Obscure GIB is defined as persistent or recurrent bleeding for which no source has been identified by routine endoscopic and contrast x-ray studies; it may be overt (melena, hematochezia) or occult (iron-deficiency anemia). Current guidelines suggest angiography as the initial test for massive obscure bleeding, and video capsule endoscopy, which allows examination of the entire small intestine, for all others. Push enteroscopy, with a specially designed enteroscope or a pediatric colonoscope to inspect the entire duodenum and part of the jejunum, also may be considered as an initial evaluation. A systematic review of 14 trials comparing push enteroscopy to capsule revealed “clinically significant findings” in 26% and 56% of patients, respectively. However, in contrast to enteroscopy, lack of control of the capsule prevents its manipulation and full visualization of the intestine; in addition, tissue cannot be sampled and therapy cannot be applied.
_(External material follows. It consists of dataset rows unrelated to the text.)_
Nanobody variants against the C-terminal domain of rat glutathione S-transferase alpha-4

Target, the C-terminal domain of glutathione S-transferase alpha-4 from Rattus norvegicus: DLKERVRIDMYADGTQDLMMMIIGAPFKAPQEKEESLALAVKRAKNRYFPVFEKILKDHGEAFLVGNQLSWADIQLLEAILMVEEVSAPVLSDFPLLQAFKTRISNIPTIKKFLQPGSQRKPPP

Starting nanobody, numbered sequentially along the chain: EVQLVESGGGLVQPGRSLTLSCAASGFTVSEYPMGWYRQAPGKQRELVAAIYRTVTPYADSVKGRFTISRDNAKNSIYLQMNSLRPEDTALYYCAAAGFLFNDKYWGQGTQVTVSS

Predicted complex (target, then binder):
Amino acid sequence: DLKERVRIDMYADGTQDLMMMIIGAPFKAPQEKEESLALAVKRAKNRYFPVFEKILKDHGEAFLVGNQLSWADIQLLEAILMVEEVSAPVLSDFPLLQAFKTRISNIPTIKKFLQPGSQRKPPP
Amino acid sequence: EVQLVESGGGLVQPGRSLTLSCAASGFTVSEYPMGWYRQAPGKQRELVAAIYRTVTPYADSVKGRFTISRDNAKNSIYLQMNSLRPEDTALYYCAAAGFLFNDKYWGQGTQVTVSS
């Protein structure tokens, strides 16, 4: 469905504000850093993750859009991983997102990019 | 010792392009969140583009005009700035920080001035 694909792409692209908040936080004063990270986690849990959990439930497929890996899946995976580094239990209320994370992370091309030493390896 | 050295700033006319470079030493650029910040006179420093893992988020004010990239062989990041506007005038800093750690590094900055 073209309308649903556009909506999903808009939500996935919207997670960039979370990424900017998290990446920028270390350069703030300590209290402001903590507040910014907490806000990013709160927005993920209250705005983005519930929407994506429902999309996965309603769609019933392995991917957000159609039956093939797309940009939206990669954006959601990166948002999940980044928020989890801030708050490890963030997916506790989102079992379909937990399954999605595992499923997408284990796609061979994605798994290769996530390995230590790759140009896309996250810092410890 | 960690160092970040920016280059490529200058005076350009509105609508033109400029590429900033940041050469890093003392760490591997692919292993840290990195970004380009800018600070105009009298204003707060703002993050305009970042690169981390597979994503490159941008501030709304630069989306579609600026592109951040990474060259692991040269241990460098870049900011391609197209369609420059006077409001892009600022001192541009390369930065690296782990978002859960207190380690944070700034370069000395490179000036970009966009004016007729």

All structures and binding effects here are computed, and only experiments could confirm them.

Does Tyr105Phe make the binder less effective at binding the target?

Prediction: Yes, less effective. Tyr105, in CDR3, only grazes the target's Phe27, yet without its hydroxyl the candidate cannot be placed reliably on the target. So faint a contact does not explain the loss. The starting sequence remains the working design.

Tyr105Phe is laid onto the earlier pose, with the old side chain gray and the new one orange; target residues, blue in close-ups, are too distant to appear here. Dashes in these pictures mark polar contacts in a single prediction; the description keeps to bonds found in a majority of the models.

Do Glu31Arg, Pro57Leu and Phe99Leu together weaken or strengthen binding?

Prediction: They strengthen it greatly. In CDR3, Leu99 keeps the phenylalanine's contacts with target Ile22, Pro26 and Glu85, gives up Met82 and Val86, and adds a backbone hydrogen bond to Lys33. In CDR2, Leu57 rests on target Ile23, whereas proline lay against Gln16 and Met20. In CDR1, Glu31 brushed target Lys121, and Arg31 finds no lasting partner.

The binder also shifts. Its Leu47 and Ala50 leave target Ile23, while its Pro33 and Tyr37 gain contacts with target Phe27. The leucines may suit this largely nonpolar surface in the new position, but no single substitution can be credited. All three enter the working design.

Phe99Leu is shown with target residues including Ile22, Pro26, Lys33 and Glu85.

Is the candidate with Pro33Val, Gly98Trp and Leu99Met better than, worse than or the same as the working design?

If capsule endoscopy is positive, management (e.g., enteroscopy, laparoscopy) is dictated by the finding. If capsule is negative, current recommendations suggest patients may be either observed, or if their clinical course mandates (e.g., recurrent bleeding, need for transfusions or hospitalization), undergo further testing. Newer endoscopic techniques (e.g., double-balloon, single-balloon, and spiral enteroscopy) allow the endoscopist to examine, obtain specimens from, and provide therapy to much or all of the small intestine. Newer imaging techniques (CT and MR enterography) are now frequently being used in place of older specialized small-bowel radiographic exams (e.g., enteroclysis). Other tests include 99mTc-labeled red blood cell scintigraphy; angiography, which may be useful even if bleeding has subsided because it may disclose vascular anomalies or tumor vessels; and 99mTc-pertechnetate scintigraphy for diagnosis of Meckel's diverticulum (especially in young patients). When all tests are unrevealing, intraoperative endoscopy is indicated in patients with severe recurrent or persistent bleeding requiring repeated transfusions.
Positive Fecal Occult Blood Test
Fecal occult blood testing is recommended only for colorectal cancer screening and may be used in average-risk adults (beginning at age 50) and in adults with a first-degree relative with colorectal neoplasm at ≥60 years or two second-degree relatives with colorectal cancer (beginning at age 40). A positive test necessitates colonoscopy. If evaluation of the colon is negative, further workup is not recommended unless iron-deficiency anemia or GI symptoms are present.